8 Mart tatilinde ne yapacaksın? Feminizmle ilgili birkaç romanı sizler için listeledik ... Belki de parlak bahar güneşinde, çok uzakta ama önünüze yakın görünen hikayeleri okuyabilir, kadınların kimliğini ve işaret ettiği kaderi düşünebilirsiniz.
"Kadınları Uyandır"
Kızlar nasıl büyüdü, kadınlar nasıl evliliğe girdiler, evlilikte acıyı nasıl hissettiler ve kadınların çıkış yolu neresi? "Wake Up Women" 1977'de yayınlanan bir çalışma olmasına rağmen bugün kadınlar hala kendi gölgelerini görebiliyorlar. Yazar Marilyn French, bu romanda birçok keskin toplumsal meseleyi ve toplumsal cinsiyet ayrımcılığını sunarak kamuoyunda tartışmalara yol açtı.Birçok kişi bu kitabın o dönemdeki kadınların en gerçek hayatını gösterdiğine inanıyor. Kitap dünya çapında 20 milyondan fazla sattı ve 22 dile çevrildi. "İkinci Cins" in yeni versiyonu olarak adlandırılıyor. Kadınların ruhani tarihini gösteriyor - biz sadece diğer yarısı değiliz, biz hala biziz Kendin.
"Fransız Teğmenin Kadını"
Bu roman, İngiliz yazar John Fowles'ın bir romanıdır ve Viktorya dönemine ait düşük sınıf bir kadın olan Sara'nın, absürt, çirkin ve soğuk bir gerçek dünyada kendini nasıl tanıdığını, özgürlüğü aradığını ve geleneğin zincirlerinden nasıl kurtulduğunu anlatır. Tabii. Açık yapıyı okumak ilginçtir ve ayrıca kahramanların ve kahramanların aşkında özgür, bağımsız, güçlü kadınların ölümcül cazibesini bulacaksınız.
"Damızlık Kızın Hikayesi"
Amerikan draması "The Handmaid's Tale" in popülaritesi aynı isimli romana daha yüksek bir profil verdi. Yazar Margaret Atwood, feminizm ve mitolojiyle tanınan Kanada'daki en seçkin çağdaş yazarlardan biridir. Hikaye, nükleer savaş sonrası dönemi anlatıyor: Nükleer kirlilik nedeniyle giderek daha fazla erkek kısır oluyor ve doğurganlık çağındaki kadınların normal fetüslere sahip olma olasılığı sadece dörtte bir. Sonuç olarak, birçok kadın özgürlüğü olmadan doğurganlık aracı olarak kullanılıyor ve mülkiyet, çalışma ve okuma haklarından mahrum bırakılıyor.
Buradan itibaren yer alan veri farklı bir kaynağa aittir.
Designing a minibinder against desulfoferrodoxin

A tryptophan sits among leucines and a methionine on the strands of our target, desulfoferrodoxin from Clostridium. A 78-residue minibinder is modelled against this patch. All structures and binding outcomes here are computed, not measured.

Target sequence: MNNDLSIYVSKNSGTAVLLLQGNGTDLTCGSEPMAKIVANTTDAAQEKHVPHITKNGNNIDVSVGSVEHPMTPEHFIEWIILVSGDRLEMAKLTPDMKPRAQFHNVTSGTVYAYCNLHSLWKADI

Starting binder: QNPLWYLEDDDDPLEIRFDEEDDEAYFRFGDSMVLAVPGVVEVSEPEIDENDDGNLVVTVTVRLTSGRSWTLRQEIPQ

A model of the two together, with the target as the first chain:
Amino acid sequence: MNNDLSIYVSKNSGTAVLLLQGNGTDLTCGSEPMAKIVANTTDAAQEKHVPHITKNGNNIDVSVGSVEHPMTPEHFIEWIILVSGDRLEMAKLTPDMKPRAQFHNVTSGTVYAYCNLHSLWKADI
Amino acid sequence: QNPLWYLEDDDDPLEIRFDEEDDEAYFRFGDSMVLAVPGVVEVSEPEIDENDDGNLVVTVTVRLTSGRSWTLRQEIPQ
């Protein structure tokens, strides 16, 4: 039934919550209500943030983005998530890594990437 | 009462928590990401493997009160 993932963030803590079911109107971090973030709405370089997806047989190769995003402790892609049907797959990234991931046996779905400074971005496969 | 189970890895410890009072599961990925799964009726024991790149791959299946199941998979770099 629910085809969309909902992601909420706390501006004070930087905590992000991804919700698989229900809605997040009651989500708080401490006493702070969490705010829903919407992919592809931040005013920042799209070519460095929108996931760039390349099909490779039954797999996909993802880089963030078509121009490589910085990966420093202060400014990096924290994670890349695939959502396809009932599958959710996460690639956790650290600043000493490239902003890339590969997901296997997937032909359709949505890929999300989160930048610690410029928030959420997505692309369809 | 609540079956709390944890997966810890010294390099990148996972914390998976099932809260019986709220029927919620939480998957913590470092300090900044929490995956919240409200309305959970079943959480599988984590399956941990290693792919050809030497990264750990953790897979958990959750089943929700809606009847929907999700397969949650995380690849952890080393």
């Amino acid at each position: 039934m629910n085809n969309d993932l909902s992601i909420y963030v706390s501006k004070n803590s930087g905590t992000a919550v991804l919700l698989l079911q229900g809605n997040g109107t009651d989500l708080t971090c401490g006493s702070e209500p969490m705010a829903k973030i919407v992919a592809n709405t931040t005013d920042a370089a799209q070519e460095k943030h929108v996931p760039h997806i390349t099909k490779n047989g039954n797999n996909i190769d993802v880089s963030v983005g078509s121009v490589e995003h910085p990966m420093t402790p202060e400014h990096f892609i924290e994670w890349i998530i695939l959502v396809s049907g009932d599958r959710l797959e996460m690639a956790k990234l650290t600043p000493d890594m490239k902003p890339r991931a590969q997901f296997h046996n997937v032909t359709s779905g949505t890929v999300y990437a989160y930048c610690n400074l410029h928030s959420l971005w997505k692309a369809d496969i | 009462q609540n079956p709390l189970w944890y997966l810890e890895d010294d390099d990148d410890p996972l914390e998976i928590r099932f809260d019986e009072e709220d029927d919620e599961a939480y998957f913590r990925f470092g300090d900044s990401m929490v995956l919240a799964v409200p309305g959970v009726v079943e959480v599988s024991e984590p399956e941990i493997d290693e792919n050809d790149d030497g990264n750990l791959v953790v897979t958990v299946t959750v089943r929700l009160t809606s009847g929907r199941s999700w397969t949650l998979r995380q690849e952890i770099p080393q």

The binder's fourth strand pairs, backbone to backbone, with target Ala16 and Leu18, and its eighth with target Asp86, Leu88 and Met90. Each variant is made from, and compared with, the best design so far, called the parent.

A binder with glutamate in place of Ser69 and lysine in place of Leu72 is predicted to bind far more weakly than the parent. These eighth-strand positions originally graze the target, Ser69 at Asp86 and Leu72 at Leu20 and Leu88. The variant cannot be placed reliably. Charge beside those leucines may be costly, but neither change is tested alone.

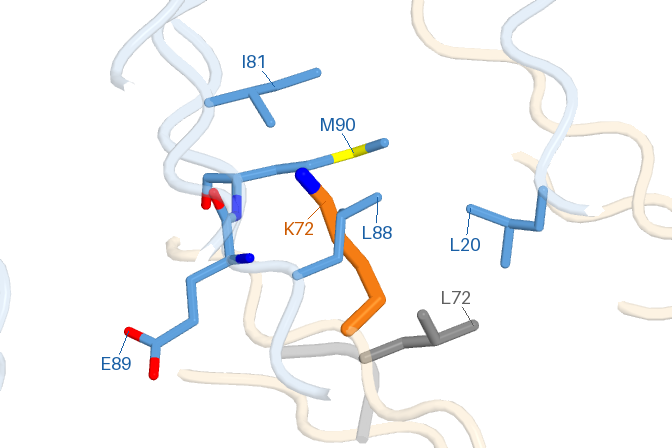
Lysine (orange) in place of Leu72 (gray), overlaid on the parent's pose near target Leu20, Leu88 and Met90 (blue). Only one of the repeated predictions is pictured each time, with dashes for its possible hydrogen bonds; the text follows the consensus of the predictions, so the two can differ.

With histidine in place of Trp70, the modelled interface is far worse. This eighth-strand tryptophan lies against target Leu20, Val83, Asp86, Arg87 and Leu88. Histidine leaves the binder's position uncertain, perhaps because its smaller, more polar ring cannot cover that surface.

Umarım her birimiz kadere karşı ılımlı bir tetikte olabiliriz.
"Bayan Dalloway"
Bir kadının gerçekten yaratma özgürlüğüne sahip olabilmesi için kendi kamarasına ve kendine ait bir maaşına sahip olması gerekir. Bu ünlü alıntı Virginia Woolf'tan geliyor. Bu "Mrs. Dalloway", Woolf'un başyapıtlarından biridir ve ana karakter Clarissa Dalloway'in Birinci Dünya Savaşı'ndan sonra Britanya'daki yaşamının ayrıntılarını anlatır. Time Magazine tarafından 1923'ten 2005'e kadar en iyi 100 İngiliz romanından biri olarak değerlendirildi. Bir zamanlar Mrs.Dalloway gelecek için pek çok güzel arayışı olan genç bir kızdı, ama şimdi onun sadece üst sınıfın bir nişanı olduğunu anlıyor: Aşk mı yoksa yaşam mı istiyorsun? Bu bir mücadele mi yoksa uzlaşma mı? Bayan Dalloway, hayatın karşısında kederli ama çaresizdi.
"Napoli Tetralojisi"
İtalyan yazar Elena Ferrante, "Yetenekli Kız Arkadaşım", "Yeni Bir İsmin Hikayesi", "Ayrılık ve Geride Bırakılan" ve "Kayıp Çocuk" olmak üzere yılda bir kitap olmak üzere dört roman yayımladı. "Napoli Tetralojisi". Napoli'de fakir bir mahallede doğan iki kız arasında yarım asır süren dostluğu anlatıyorlar ve kadınların kaderini keskin ve hassas bir şekilde tartışıyorlar.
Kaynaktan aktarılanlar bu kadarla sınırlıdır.